Я отметил, что четыре года спустя она помнит все это подробно, по дням.
— А ночь пятницы? — уточнил я — мне, понятное дело, хотелось услышать про эту единственную ночь побольше, потому что я знал: о ней она скажет что-то хорошее, именно то, что мне сейчас и хочется услышать снова.
В карман она за словом не полезла:
— Ночь пятницы, если хочешь знать, вызревала с первой нашей студенческой недели.
Да, хочу знать, подтвердил я. Потому что понятия не имел.
— Да ты что!
Однако нотка иронии в ее голосе, наряду с невысказанной колкостью, окатила меня с ног до головы и дала понять, что она много лет таила обиду или нечто подобное горькому прощению, которое мается, а потом, не упокоившись, затвердевает, подобно желчному камню.

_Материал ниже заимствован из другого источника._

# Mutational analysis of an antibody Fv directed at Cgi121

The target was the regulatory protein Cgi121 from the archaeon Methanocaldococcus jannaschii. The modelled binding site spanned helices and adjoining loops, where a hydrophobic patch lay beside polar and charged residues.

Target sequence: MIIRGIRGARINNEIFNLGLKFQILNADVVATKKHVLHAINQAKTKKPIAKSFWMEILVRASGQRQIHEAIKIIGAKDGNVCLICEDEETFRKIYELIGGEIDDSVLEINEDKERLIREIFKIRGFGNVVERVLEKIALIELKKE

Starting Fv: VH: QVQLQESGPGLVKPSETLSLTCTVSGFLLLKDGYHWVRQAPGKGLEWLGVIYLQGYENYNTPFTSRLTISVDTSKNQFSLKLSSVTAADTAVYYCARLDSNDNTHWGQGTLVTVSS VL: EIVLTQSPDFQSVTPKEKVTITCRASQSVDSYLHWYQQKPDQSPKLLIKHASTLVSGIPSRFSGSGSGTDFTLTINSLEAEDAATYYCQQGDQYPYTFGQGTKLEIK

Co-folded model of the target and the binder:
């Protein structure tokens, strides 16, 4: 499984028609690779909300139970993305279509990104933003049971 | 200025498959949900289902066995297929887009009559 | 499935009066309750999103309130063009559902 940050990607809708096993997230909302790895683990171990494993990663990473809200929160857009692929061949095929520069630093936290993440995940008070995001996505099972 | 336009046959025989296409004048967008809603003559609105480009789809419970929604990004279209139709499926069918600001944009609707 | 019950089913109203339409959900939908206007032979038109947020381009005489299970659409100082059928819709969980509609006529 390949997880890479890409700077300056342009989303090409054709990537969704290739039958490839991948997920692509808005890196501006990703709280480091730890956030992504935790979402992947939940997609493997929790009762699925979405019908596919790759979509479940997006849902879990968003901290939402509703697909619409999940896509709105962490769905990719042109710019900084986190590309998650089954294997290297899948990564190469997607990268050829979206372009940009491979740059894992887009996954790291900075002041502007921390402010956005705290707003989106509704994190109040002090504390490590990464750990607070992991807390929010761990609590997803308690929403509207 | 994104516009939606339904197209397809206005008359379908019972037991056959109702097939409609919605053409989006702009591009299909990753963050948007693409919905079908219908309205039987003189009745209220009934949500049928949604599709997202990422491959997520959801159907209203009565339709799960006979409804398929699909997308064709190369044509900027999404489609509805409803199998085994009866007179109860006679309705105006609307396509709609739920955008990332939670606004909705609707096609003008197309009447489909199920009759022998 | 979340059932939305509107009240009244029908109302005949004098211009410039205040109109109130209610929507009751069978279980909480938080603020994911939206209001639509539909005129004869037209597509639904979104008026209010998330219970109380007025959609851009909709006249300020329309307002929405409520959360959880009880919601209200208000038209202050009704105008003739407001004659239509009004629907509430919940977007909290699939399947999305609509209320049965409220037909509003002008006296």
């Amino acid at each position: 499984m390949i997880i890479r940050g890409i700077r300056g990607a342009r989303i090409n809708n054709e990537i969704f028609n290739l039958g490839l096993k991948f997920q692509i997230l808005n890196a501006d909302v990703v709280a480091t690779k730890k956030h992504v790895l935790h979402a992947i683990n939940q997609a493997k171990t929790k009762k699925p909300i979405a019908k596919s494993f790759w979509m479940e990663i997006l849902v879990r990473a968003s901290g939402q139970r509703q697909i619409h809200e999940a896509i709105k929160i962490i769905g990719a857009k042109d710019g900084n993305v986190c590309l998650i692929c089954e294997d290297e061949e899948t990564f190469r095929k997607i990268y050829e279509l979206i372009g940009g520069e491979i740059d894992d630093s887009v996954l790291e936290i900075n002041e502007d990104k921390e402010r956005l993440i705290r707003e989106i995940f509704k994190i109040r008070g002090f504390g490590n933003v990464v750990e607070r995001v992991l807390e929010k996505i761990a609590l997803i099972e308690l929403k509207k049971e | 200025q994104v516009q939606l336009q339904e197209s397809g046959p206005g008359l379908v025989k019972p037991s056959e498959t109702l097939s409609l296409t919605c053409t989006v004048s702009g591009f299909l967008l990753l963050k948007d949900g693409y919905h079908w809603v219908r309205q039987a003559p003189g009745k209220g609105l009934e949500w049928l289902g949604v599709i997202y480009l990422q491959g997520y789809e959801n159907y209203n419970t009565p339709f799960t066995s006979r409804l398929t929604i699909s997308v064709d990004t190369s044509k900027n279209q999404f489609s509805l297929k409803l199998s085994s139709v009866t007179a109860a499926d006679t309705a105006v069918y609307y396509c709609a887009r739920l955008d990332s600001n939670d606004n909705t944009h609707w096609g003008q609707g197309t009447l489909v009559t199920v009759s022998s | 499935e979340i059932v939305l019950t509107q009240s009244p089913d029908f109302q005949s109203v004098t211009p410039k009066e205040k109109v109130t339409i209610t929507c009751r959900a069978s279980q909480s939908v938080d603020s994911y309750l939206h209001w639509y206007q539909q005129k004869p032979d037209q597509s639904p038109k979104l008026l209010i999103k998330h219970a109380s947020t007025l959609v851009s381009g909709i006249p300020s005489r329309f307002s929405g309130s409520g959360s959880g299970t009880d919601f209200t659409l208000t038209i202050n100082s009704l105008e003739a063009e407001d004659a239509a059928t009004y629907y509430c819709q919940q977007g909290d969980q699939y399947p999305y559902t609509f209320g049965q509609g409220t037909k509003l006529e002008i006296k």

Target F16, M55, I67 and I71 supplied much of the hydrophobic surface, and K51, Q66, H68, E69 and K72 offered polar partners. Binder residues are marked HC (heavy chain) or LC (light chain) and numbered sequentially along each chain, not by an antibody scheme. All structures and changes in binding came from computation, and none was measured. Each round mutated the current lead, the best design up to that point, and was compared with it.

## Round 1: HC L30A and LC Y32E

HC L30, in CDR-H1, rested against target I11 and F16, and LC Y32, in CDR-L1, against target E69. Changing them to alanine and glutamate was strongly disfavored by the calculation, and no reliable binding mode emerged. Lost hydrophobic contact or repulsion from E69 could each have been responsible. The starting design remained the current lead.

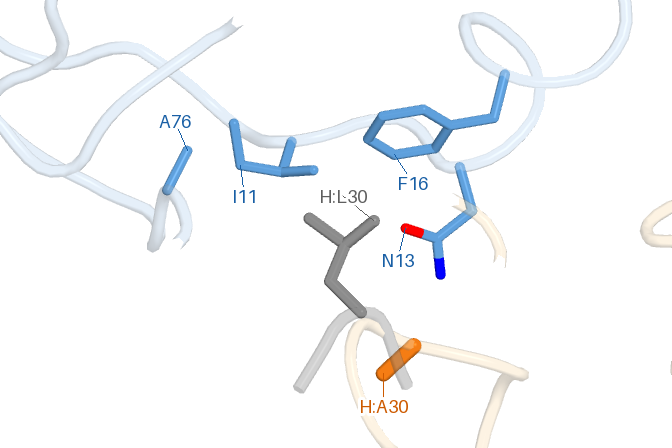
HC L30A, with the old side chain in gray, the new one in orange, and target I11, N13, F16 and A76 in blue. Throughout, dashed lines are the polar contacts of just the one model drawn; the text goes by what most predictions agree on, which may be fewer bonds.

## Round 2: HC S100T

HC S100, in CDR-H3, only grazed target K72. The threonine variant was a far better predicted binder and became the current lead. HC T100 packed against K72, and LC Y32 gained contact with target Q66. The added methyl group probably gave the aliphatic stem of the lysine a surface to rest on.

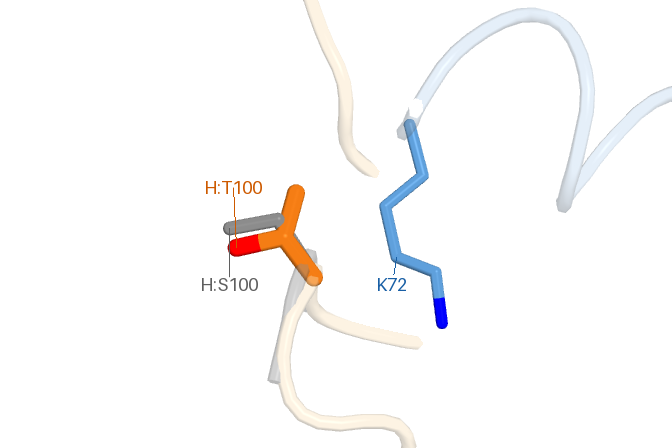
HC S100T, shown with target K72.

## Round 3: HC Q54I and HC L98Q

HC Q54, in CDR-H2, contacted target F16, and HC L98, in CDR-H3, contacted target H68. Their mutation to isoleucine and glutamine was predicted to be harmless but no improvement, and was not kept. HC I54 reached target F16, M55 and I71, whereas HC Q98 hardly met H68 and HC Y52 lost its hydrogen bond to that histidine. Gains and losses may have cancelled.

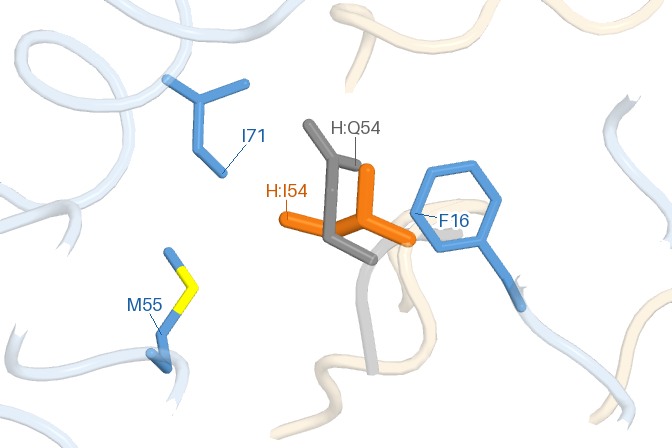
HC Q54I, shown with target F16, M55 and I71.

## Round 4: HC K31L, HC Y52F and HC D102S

— Когда бы я знал, — сказал я.
— Теперь знаешь.
Но все это было пустой застольной болтовней, я видел, что она уже пытается выдернуть нож, который по недосмотру в меня всадила. Я попробовал вернуться к поверхностному, легкому, замирающему диалогу, но не было у меня слов, которыми можно отменить или переменить прошлое.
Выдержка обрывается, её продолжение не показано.